For the rest of Queens, gentrification is hitting slowly and in piecemeal. Areas like Astoria and Ridgewood have received waves of it, mainly because of their proximity to Manhattan and Brooklyn. Flushing, a neighborhood in the borough’s northeastern slice, is also seeing the beginnings of gentrification. The 400,000-square-foot Skyview Center mall opened in 2010 and has introduced Chinese immigrants to businesses like Target, Best Buy and Chuck E. Cheese’s.

“Big business do good here,” Frankie Zeng, a Syosset, Long Island resident who frequents Flushing’s Main Street, said outside a Roosevelt Avenue health food store. “People buy Dunkin Donuts coffee. They wear Target clothes, cheaper than other stores.”
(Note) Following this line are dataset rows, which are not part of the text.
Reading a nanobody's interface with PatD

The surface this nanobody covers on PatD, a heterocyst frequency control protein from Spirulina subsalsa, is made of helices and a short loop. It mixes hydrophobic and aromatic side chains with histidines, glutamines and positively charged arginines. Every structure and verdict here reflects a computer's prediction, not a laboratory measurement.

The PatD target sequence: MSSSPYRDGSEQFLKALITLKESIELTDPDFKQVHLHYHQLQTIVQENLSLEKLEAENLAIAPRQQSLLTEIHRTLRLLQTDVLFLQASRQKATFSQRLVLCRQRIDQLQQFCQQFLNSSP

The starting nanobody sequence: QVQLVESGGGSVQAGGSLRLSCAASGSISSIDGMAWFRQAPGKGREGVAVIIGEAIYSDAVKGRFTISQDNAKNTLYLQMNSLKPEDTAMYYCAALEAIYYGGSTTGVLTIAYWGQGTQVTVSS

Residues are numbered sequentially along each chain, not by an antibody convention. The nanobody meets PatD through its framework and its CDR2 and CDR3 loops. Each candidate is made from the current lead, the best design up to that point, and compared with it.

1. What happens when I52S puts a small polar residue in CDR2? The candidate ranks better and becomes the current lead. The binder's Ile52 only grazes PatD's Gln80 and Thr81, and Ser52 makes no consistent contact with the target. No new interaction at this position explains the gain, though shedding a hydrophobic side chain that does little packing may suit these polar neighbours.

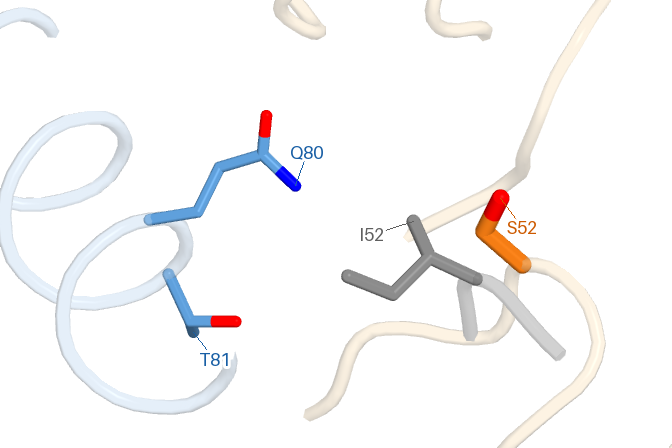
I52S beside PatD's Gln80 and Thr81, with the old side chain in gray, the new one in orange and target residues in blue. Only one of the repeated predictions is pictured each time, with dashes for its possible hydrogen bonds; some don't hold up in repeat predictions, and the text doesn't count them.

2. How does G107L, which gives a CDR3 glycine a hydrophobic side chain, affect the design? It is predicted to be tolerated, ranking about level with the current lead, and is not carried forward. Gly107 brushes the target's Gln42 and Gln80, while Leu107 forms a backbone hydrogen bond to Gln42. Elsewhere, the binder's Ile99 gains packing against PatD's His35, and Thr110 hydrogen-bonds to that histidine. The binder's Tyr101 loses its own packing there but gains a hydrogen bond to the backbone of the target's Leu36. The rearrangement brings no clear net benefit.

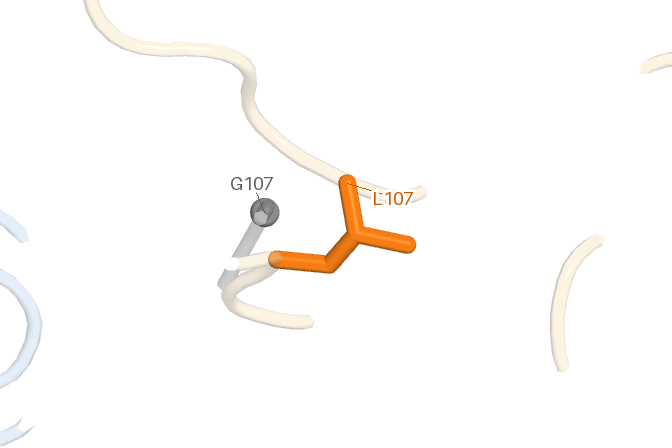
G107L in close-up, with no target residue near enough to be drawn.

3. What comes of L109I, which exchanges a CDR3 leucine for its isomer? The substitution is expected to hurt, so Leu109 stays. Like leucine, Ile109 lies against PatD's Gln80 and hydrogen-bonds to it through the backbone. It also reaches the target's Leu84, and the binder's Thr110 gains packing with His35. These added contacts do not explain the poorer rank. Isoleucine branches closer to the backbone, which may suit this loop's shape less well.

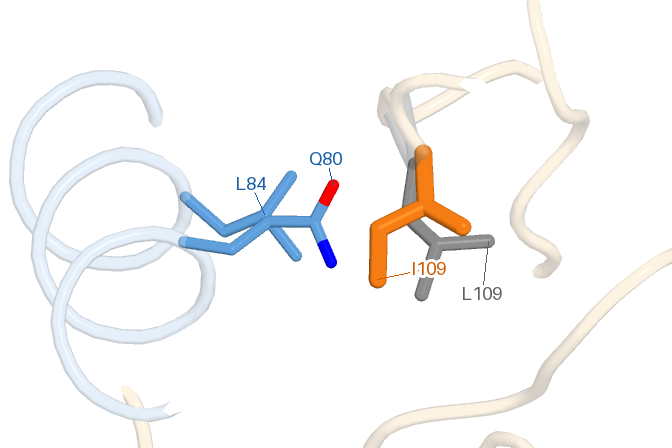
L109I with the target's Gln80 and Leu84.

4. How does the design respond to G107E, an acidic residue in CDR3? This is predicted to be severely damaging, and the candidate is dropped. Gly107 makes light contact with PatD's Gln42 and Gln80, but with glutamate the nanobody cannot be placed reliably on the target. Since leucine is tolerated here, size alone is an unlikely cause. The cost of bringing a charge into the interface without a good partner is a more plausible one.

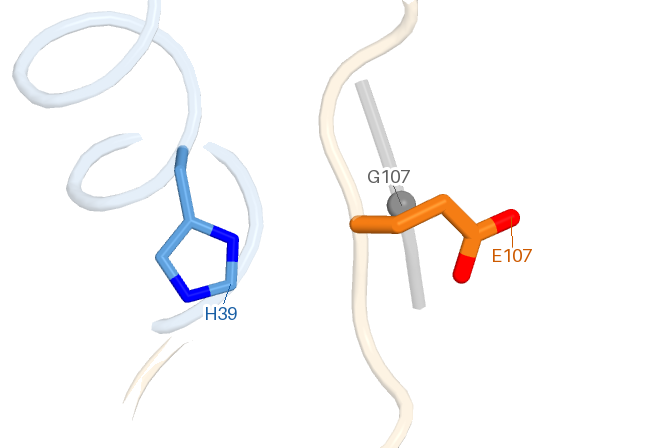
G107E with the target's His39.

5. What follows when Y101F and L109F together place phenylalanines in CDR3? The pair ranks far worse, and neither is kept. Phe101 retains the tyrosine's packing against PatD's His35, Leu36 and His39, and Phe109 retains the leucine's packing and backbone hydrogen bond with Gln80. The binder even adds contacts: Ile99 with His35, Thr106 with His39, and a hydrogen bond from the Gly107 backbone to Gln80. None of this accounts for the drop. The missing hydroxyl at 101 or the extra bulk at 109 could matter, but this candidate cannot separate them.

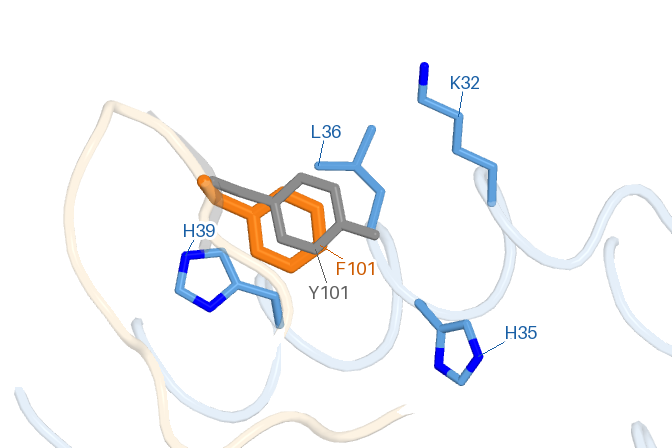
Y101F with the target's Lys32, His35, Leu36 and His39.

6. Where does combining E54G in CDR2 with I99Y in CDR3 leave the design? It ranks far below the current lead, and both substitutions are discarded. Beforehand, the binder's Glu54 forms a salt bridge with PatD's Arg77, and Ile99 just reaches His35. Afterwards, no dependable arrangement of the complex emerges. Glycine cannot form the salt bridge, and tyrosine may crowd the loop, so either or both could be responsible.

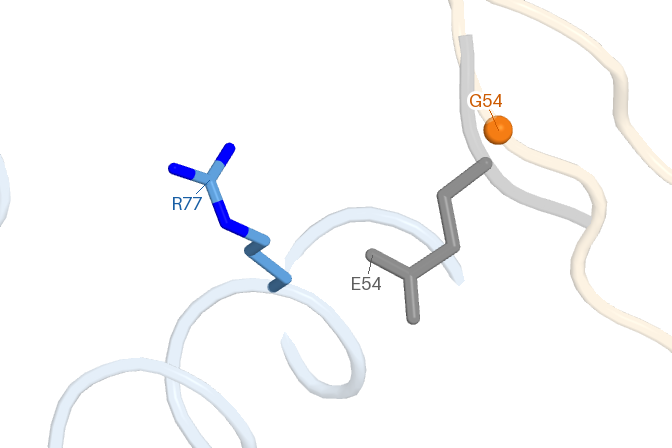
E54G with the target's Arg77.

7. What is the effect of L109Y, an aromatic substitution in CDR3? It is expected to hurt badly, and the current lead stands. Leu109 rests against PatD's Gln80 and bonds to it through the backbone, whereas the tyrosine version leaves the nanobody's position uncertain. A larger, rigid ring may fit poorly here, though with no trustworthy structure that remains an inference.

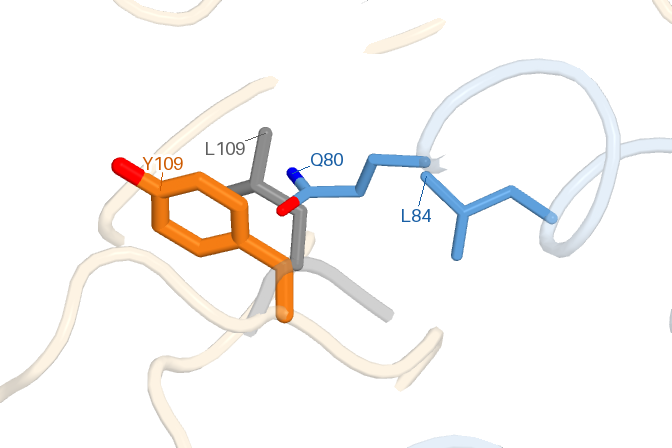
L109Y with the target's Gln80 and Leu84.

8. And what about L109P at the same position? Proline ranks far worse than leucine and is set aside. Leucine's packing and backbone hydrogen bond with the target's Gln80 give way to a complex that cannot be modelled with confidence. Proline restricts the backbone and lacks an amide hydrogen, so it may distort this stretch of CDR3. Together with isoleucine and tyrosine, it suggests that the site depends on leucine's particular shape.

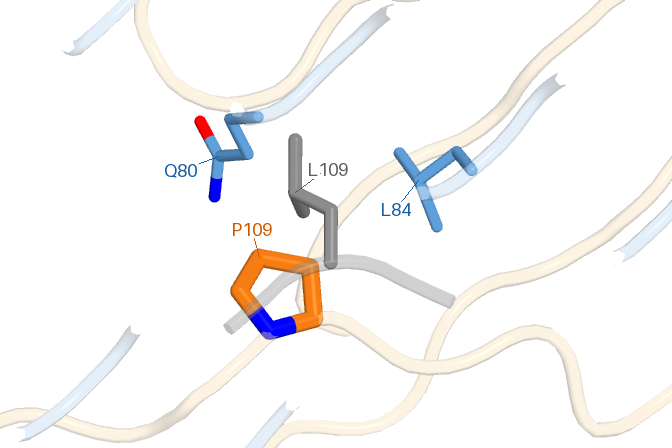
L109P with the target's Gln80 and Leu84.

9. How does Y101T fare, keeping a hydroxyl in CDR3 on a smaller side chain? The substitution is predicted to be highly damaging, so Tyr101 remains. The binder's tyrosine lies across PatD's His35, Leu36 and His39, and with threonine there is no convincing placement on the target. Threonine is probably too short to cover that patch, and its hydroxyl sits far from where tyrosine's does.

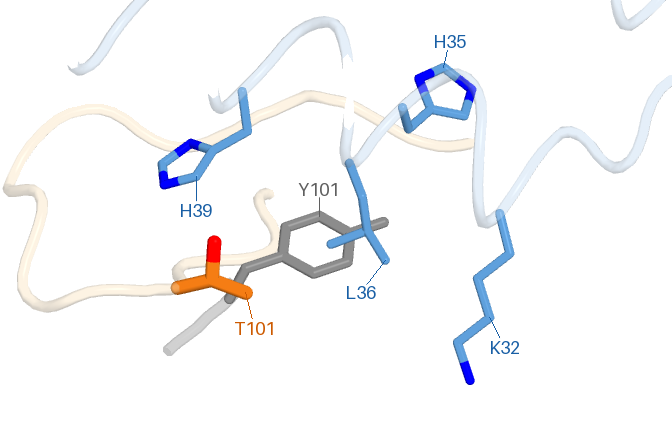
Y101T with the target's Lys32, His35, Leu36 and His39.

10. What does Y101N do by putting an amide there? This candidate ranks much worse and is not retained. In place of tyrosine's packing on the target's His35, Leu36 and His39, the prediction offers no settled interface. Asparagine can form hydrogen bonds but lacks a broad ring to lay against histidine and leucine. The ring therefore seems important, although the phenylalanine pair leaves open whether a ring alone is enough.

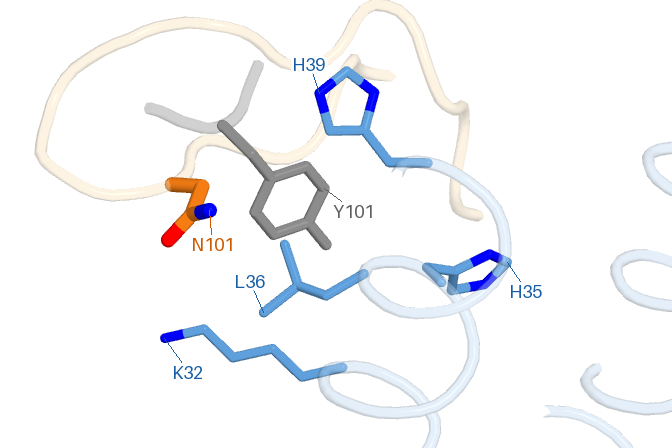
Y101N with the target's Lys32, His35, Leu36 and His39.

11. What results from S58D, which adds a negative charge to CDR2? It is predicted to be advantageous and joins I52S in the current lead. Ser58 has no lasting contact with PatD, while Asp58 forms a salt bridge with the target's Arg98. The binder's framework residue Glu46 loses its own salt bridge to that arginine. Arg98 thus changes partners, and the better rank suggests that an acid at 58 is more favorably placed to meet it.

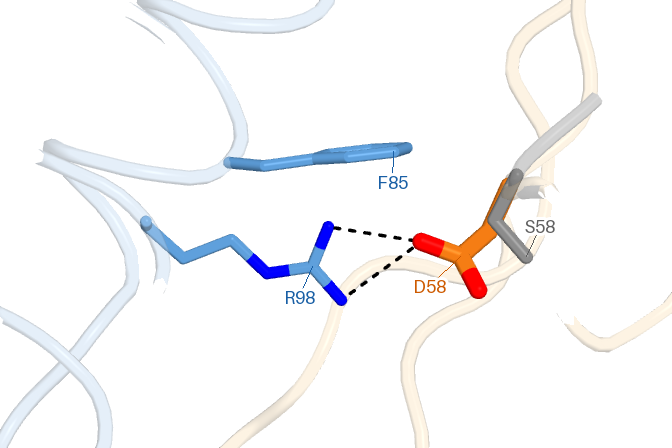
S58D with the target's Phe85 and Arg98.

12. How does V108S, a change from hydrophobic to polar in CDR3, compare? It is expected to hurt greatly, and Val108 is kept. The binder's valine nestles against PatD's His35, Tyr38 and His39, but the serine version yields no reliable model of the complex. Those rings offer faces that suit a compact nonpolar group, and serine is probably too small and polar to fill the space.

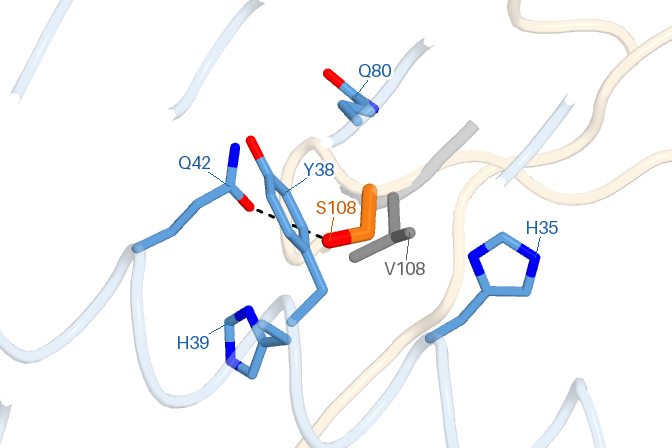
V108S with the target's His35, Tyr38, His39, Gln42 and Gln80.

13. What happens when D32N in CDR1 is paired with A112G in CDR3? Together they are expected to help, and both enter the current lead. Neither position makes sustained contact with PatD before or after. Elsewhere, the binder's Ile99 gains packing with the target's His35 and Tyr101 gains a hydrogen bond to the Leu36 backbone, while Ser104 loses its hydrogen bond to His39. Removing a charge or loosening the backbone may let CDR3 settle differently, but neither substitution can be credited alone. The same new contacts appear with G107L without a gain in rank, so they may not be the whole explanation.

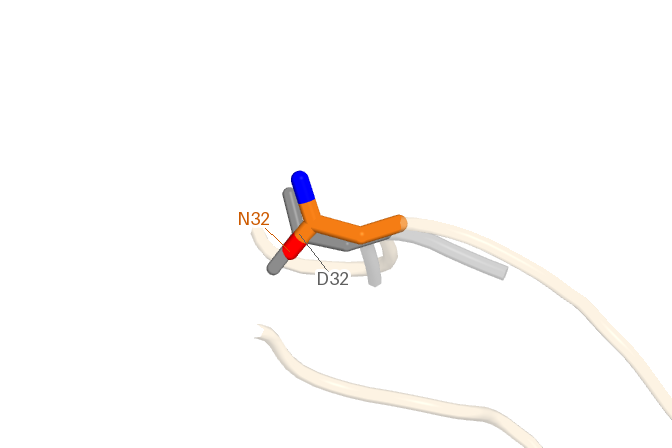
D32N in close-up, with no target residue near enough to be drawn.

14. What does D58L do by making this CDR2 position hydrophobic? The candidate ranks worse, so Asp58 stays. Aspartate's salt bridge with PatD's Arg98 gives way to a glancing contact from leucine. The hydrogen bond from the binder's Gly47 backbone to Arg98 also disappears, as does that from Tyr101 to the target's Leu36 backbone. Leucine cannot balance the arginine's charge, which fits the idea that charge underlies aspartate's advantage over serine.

But despite the arrival of big chains, Flushing has risen among the city’s largest Asian immigrant enclaves. The neighborhood has twice as many Chinese settlers today than it did in 1990, according to the U.S. Census. Language and cuisine have expanded as well. Mandarin, Shanghainese, Cantonese and Taiwanese are all heard on Flushing’s streets. And even with fast-food joints like McDonald’s and Popeyes nearby, neighborhood food favorites still include potato-eggplant salad from northeastern China and grilled lamb from the nation’s western end.

Gentrification may seem inevitable in Queens. But unlike Manhattan and Brooklyn, which feature tighter concentrations of people, the borough’s broad geography has slowed down its rate of change. And its size, the largest of the five boroughs, has let local shops and big-box retailers coexist.

Economic diversity has also hindered Queens gentrification. The borough is not just racially and ethnically mixed. It is an assortment of neighborhoods, with nearly as many occupational divides. With evenly distributed jobs in retail, construction, finance, health care and media, no one sector dominates Queens’ economy.

“Queens is huge,” Matthew Lasner, an assistant professor at Hunter College’s Department of Urban Affairs and Planning, said. “No other borough has a more varied stock of residents. Because of that, it will stay home to vast immigrant groups.”

But many of Queens’ longtime residents, clinging to local traditions, wonder how long they can delay gentrification. Others, like the Uheriks, plan to ride the change with smiles.

“You don’t want to see grumpy people,” Milan said. “You see enough of that at work.”

Although few places in the world are better positioned to repel gentrification, those who know Queens best concede that major retail and housing will not disappear. But they remain confident that the borough’s many ethnic strongholds — its delis, clothiers and salons — will weather the change with them.